What is required — From the entries provided below, copy each line that contains the word "every".

Material provided —
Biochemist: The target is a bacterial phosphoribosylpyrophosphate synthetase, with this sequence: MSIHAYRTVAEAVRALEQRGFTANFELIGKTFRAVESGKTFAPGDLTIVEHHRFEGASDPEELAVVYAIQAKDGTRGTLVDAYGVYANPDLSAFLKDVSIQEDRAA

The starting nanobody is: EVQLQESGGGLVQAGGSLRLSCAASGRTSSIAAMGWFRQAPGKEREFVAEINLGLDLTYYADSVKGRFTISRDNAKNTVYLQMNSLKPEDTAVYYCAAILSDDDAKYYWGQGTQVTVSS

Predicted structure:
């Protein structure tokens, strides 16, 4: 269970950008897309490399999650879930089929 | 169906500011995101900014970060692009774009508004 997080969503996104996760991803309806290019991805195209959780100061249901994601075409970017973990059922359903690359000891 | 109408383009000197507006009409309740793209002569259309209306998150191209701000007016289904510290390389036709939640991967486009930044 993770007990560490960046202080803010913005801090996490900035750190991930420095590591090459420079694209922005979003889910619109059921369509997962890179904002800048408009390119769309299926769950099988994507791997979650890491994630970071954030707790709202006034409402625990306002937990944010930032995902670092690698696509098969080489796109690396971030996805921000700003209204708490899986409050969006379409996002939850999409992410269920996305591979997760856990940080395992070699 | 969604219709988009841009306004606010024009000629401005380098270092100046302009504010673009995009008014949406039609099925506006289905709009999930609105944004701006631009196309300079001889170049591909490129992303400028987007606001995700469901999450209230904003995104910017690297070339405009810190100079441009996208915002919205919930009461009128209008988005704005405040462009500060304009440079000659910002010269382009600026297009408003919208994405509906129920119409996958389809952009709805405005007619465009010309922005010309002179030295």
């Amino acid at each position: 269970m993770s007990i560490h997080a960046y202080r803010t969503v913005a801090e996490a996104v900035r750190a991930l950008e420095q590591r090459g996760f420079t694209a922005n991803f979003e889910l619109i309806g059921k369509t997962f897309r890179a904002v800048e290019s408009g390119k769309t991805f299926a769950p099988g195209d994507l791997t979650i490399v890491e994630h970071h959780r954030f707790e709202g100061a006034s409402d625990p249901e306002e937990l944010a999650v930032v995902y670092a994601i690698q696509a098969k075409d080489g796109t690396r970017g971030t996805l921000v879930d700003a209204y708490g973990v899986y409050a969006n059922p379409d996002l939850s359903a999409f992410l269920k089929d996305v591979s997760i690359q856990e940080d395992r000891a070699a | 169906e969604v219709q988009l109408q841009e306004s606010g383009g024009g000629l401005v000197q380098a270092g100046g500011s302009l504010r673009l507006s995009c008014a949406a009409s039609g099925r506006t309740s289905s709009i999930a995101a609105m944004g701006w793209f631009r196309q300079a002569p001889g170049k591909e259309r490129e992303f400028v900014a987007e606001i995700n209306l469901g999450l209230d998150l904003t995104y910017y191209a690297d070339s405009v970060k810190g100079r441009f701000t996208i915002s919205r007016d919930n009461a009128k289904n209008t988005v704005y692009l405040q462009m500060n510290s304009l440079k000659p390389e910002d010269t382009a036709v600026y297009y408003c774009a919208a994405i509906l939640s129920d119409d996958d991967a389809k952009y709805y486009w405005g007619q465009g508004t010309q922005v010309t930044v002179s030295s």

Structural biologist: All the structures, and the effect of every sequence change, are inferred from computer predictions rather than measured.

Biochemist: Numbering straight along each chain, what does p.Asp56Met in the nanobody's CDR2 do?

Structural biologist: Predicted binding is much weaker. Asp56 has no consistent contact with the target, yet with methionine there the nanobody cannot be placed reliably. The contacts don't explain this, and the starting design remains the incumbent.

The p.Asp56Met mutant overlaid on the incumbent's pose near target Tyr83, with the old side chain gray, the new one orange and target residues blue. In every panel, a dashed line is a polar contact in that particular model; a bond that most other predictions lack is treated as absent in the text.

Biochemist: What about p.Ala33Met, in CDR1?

Solution for this exercise —
Structural biologist: All the structures, and the effect of every sequence change, are inferred from computer predictions rather than measured.
The p.Asp56Met mutant overlaid on the incumbent's pose near target Tyr83, with the old side chain gray, the new one orange and target residues blue. In every panel, a dashed line is a polar contact in that particular model; a bond that most other predictions lack is treated as absent in the text.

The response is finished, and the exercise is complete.